6. Tennessee State University: Tennessee State graduates earn a median of $3,232 higher than the median for Black bachelor’s graduates in the state. The university is also a relatively affordable option with an annual net price of $16,085. Graduates of Tennessee State earn higher median salaries than their peers with degrees in English, fine and studio arts, social work, and biology.

7. Fisk University: Fisk University, Nashville-based HBCU and alma mater to NAACP co-founder W.E.B. Dubois. has a median alumni salary nearly $3,000 above the state median for Black graduates. Fisk is relatively accessible, with a high admissions rate of 71% and an annual net price of $25,782. More than half of students are Pell recipients, and 30% are in STEM programs. Fisk is one of the top schools for business alumni salaries, with median earnings falling in the 90th percentile for business majors.

8. Tuskegee University: Research conducted by Rutgers University recognized Tuskegee, alongside Xavier and Dillard, as top HBCUs for economic mobility. Alumni median earnings are about $1,500 above the median for Black alumni in Alabama. One-third of Tuskegee students are STEM majors, and about two-thirds are women. More than half are Pell Grant students.
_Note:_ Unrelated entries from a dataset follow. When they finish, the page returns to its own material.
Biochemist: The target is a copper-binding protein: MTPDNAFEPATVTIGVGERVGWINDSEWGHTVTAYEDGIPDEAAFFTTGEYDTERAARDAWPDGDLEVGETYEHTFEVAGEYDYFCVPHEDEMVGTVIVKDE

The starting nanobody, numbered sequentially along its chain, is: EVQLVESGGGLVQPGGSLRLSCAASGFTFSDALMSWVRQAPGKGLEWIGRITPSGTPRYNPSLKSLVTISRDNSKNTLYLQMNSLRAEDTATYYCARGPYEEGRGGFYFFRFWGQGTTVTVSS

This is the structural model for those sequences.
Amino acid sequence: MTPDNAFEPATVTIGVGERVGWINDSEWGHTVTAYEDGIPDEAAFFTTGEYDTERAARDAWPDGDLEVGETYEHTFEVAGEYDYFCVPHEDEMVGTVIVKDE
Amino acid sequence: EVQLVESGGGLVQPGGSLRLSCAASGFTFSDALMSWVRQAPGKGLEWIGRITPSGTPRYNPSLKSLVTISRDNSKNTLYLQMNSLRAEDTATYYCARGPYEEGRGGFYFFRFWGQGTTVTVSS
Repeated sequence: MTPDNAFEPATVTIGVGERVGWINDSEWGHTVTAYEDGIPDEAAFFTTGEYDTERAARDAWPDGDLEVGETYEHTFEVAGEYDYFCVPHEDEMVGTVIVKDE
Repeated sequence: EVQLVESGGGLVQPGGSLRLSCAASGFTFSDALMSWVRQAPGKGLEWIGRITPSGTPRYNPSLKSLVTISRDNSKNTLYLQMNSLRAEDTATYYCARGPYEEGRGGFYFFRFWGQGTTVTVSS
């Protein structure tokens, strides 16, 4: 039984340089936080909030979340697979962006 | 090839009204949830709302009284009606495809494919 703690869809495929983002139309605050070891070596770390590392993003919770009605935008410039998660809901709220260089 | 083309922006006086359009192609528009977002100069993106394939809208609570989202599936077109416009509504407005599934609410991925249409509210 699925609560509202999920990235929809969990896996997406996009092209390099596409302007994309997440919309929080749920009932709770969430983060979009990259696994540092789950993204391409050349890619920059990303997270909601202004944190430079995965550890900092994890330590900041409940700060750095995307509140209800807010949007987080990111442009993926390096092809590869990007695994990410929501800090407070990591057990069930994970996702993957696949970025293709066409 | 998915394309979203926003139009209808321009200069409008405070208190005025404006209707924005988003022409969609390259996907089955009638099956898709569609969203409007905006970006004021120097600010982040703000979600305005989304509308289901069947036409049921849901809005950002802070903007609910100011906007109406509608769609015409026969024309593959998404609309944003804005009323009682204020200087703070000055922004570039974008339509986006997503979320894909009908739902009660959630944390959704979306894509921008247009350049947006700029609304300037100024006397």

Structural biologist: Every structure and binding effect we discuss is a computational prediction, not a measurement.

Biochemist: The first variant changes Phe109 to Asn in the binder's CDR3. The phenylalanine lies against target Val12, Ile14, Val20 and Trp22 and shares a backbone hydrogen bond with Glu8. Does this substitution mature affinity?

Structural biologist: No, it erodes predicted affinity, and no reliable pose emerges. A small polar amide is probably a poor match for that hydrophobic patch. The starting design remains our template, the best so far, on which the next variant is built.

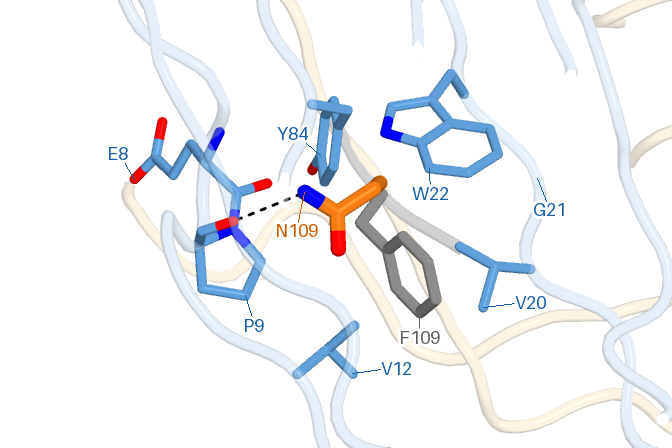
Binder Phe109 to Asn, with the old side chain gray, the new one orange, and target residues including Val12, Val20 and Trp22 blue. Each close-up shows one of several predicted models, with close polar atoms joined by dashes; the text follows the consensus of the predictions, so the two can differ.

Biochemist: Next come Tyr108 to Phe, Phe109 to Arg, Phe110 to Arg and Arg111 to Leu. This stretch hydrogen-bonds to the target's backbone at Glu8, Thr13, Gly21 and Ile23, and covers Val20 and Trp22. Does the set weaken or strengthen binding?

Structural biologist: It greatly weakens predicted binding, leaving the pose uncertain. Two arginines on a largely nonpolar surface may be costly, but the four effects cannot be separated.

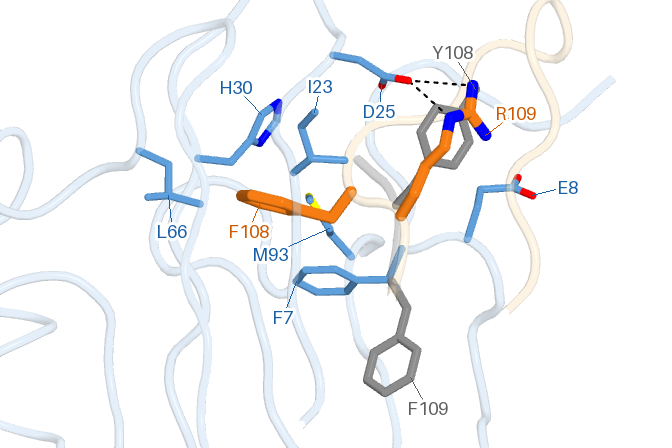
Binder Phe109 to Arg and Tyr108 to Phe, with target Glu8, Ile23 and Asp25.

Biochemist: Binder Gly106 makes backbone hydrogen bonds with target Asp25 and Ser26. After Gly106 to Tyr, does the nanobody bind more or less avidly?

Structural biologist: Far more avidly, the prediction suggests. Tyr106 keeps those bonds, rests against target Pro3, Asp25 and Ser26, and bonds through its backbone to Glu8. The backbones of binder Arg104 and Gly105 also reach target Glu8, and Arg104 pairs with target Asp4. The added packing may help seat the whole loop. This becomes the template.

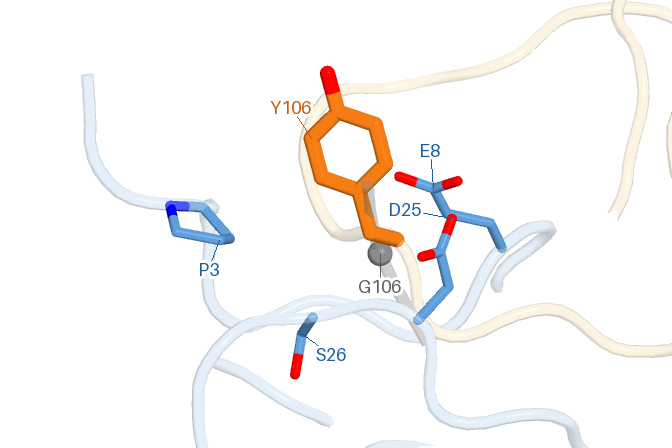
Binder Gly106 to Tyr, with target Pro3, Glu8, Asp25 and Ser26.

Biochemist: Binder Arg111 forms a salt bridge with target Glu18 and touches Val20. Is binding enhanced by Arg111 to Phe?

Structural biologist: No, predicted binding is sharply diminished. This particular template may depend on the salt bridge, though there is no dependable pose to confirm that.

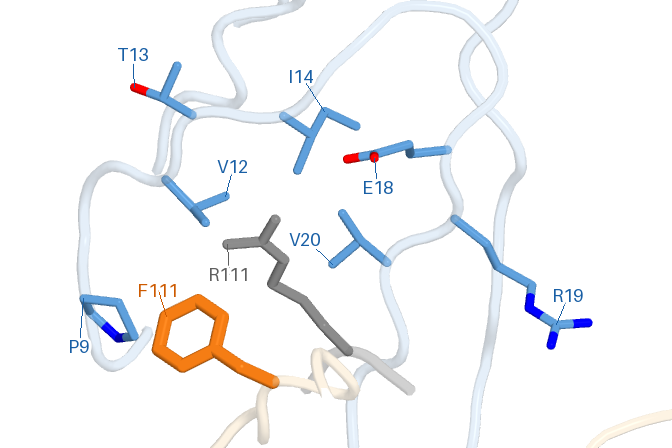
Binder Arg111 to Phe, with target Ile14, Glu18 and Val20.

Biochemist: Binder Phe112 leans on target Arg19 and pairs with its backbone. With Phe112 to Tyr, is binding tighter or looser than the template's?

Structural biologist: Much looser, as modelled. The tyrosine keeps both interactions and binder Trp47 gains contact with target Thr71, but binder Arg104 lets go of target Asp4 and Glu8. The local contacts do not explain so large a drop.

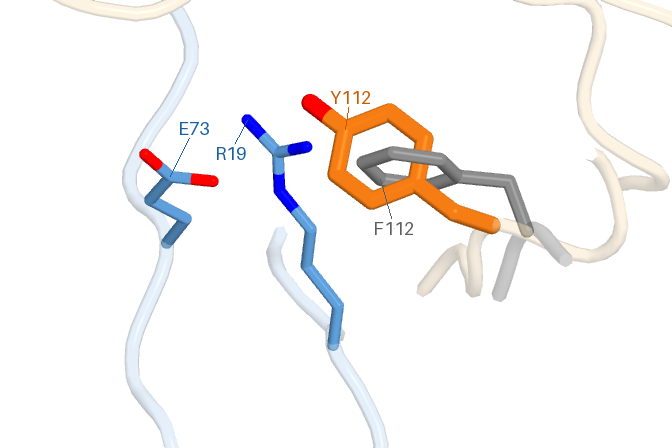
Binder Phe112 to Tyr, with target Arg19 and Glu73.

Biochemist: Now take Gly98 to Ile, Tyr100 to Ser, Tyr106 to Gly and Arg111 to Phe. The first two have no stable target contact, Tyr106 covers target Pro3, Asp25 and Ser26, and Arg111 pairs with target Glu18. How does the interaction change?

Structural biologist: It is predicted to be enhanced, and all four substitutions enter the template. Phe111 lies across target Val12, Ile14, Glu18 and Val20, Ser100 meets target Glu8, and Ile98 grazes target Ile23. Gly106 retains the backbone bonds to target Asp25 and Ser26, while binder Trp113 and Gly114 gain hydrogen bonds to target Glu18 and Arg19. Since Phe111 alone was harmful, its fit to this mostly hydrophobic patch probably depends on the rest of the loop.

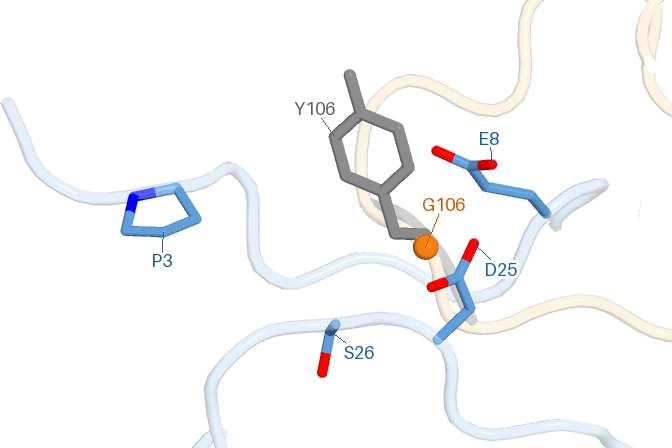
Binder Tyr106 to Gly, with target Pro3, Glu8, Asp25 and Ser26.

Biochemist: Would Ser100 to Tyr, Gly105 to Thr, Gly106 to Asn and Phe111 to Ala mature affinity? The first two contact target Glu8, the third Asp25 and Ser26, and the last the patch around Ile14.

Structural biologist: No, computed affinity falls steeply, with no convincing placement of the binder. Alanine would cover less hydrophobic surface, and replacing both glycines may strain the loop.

Alumni tend to earn average or low salaries compared to their peers from colleges in the U.S., which is partially due to the lower cost of living and salaries in the South compared to more expensive areas such as California or New York.
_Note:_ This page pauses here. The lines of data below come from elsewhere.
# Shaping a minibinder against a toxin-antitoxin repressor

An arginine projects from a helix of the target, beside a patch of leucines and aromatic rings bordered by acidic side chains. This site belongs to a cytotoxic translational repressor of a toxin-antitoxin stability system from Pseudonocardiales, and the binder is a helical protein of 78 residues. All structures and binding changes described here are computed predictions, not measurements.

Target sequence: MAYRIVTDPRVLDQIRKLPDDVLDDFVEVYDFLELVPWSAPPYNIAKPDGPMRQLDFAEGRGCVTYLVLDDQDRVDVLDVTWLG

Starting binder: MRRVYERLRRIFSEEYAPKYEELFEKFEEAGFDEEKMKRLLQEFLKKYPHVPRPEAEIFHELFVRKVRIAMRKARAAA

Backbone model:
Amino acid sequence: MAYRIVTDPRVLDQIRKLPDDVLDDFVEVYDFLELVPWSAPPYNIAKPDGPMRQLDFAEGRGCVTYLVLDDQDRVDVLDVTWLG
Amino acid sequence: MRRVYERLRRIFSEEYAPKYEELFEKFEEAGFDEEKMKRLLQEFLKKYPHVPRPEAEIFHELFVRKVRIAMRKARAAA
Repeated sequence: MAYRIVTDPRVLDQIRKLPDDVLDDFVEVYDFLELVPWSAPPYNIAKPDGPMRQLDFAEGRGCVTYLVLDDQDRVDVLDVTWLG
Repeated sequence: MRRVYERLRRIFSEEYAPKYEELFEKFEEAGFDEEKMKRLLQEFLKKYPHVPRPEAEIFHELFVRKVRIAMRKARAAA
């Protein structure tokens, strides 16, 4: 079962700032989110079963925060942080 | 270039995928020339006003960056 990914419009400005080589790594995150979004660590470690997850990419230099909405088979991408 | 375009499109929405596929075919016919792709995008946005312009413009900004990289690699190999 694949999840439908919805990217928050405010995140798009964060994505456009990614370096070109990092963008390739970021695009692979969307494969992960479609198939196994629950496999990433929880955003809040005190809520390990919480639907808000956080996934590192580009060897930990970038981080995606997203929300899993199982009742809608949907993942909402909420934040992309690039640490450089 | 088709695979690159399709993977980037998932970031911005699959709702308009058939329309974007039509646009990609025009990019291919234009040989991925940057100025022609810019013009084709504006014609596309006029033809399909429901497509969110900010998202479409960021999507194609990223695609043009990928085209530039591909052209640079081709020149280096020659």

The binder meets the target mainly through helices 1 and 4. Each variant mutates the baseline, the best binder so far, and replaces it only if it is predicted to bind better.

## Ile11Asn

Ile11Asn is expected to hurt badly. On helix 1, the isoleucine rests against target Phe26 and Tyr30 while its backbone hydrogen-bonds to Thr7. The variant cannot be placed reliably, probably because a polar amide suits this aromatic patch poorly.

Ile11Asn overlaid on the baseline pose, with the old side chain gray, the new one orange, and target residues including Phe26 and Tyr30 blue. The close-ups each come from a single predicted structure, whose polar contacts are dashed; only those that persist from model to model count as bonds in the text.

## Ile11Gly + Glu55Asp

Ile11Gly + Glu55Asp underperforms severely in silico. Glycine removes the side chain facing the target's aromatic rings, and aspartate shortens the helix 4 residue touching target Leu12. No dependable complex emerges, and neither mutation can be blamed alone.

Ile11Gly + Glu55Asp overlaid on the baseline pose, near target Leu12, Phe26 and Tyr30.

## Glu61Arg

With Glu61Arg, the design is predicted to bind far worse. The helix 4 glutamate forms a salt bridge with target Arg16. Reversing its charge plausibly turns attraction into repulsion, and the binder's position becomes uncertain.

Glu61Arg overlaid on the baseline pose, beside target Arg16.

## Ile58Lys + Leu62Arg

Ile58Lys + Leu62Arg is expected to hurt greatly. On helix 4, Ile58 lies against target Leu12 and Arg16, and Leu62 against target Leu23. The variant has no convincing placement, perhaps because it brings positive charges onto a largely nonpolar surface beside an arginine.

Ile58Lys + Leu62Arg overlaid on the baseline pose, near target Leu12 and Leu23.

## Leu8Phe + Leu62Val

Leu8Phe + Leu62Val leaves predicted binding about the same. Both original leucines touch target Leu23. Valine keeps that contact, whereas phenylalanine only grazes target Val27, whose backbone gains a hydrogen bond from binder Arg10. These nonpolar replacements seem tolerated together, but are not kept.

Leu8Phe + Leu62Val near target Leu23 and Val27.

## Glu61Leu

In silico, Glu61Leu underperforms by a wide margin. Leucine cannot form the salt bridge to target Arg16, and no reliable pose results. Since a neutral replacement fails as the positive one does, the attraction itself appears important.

9. Alcorn State University: Alcorn State in Mississippi offers a slightly better economic boost compared to other HBCUs, with median earnings about $450 above the median for Black graduates in Mississippi. The university serves a high rate of Pell students and offers a degree at a relatively low cost. Nearly 80% of Alcorn students are Pell recipients, and students pay an annual net price of $16,031. However, the university also has a high default rate of 21%. The top program for salary at Alcorn State is agricultural business and management, where alumni starting salaries fall in the upper 80th percentile for students with the same degree.
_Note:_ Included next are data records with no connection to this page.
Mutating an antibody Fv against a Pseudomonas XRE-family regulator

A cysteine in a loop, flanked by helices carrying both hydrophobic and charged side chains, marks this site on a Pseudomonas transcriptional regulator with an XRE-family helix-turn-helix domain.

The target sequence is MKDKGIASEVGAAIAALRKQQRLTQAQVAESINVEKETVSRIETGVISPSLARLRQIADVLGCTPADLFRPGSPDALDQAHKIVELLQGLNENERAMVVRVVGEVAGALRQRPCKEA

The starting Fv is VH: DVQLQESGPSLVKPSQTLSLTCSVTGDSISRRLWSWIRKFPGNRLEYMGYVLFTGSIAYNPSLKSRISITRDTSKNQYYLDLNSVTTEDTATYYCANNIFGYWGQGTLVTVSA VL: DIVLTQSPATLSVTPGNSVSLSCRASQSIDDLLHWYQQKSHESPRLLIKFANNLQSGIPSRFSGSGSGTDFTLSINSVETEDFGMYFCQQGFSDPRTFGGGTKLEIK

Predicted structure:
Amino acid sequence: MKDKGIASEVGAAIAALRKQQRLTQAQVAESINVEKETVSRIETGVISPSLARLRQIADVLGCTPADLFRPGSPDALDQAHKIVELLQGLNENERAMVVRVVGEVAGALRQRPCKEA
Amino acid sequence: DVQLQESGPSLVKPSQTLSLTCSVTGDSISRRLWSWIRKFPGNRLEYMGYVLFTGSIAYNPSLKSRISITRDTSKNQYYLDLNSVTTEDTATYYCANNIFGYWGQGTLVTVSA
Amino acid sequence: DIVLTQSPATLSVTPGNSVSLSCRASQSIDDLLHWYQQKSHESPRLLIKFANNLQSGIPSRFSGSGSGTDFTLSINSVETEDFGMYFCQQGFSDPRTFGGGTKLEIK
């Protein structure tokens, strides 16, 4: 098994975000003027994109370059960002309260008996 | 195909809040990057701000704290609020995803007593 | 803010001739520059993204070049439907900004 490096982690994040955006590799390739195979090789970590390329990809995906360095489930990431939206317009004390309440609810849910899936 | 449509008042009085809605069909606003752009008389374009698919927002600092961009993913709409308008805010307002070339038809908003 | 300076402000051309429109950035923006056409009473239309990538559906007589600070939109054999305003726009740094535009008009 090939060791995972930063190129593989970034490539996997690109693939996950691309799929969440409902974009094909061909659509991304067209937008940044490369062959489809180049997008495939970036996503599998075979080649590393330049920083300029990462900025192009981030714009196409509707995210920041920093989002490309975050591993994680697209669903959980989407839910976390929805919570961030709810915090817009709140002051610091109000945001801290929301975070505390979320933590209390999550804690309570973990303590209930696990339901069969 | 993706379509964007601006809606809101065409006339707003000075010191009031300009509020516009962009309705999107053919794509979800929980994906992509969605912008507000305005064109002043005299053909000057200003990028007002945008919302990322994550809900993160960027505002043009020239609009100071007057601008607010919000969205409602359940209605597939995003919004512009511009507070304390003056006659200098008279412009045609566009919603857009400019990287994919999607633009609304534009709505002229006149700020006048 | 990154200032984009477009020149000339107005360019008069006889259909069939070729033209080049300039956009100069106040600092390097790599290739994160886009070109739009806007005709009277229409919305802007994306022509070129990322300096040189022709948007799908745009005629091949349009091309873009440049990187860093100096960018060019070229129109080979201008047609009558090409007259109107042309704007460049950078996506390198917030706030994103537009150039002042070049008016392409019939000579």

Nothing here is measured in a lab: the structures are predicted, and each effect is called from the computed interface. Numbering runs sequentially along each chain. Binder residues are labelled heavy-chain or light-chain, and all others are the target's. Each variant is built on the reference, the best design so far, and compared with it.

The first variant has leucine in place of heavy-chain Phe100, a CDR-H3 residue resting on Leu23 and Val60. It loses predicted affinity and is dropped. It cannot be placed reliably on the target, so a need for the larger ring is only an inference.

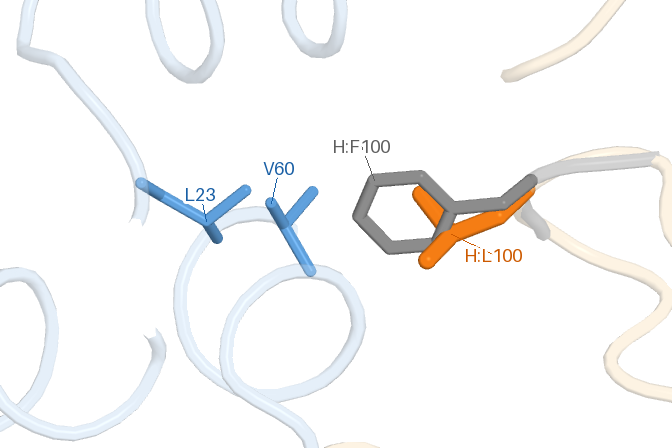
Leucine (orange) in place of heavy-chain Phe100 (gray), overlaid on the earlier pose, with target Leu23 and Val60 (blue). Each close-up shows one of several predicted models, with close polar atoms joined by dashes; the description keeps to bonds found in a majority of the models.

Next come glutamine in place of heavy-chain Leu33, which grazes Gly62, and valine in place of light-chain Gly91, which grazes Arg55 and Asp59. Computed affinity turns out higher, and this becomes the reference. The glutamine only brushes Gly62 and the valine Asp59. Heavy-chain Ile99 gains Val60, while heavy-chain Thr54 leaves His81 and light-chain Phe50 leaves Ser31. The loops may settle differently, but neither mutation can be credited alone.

10. Dillard University: Dillard also offers a small financial boost for low income students in Louisiana, with 76% of students receiving the Pell Grant and median earnings $415 over the salary threshold for Black alumni. Dillard has also been recognized for the role it plays in economic mobility for its students based on research conducted at Rutgers. Dillard graduate Ruth Simmons, now president of Prairie View A&M University, was the first Black president of an Ivy League school when she headed Brown University from 2001 to 2012.